Biodegradable Zn alloys have been much less investigated than Mg alloys. Preliminary investigation results have revealed that Zn alloys have much better corrosion resistance without gas release, compared with Mg alloys. This can be beneficial to the use of Zn alloys as BVS. Moreover, the preliminary investigation results revealed that Zn-based alloys used as vascular stents have a greater appropriate corrosion rate compared with iron-based and Mg-based stents. However, the limitation of the relatively low mechanical properties requires further investigation.

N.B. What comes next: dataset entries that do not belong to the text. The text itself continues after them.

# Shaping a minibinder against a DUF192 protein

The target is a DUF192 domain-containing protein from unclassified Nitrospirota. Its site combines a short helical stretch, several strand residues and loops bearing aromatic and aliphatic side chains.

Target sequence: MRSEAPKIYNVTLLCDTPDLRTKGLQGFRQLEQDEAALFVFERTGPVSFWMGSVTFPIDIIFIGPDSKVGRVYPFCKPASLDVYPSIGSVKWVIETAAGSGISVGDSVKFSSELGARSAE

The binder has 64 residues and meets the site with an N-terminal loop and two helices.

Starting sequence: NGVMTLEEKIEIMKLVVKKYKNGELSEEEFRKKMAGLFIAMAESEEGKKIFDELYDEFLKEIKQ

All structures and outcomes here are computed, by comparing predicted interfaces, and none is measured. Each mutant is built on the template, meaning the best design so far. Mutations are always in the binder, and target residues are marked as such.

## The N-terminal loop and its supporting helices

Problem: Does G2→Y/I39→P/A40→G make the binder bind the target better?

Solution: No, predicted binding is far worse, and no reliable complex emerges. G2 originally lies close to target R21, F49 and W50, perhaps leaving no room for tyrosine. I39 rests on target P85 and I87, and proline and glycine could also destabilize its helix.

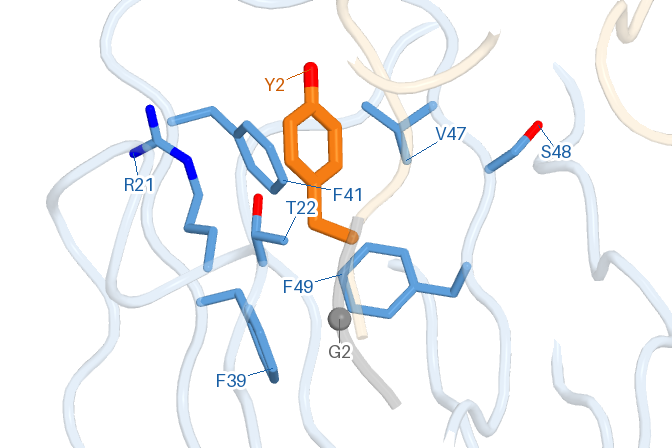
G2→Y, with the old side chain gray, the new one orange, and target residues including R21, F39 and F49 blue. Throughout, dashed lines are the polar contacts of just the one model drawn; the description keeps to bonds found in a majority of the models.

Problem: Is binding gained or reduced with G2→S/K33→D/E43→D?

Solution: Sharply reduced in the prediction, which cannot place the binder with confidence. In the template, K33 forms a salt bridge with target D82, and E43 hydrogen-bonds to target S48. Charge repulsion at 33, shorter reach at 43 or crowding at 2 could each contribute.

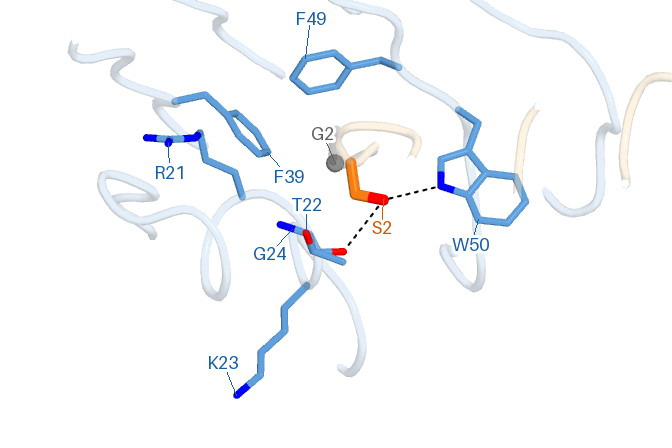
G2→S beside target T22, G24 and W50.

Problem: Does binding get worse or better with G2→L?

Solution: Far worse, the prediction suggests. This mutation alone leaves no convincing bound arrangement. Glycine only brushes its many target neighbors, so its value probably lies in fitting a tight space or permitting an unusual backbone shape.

With regard to the development of Zn-based biodegradable vascular stents, the following conclusions can be drawn: (1) more alloying and advanced processing methods should be employed to develop Zn-based microtubes and improve their mechanical properties, which are the biggest limitation hindering their use in stent applications. Preliminary research results have revealed that extrusion and rolling are the only two methods for fabricating Zn rods but are poorly investigated, particularly with regard to microtube manufacturing. Thus, future work should focus on the fabrication of microtubes and stents by employing CCE or SPD, even if the brittleness of Zn is stronger than that of Mg alloys; (2) finite element analysis should be carried out for stent design and modification according to the specific properties of Zn alloys; (3) degradation and biocompatibility should be further investigated by conducting in vivo experiments and animal experiments to obtain data for Zn-based vascular stents.

Conflicts of Interest

The authors declare that there is no conflict of interest regarding the publication of this paper.

Acknowledgments

This work was supported by the National Natural Science Foundation of China (Grant No. 81802413).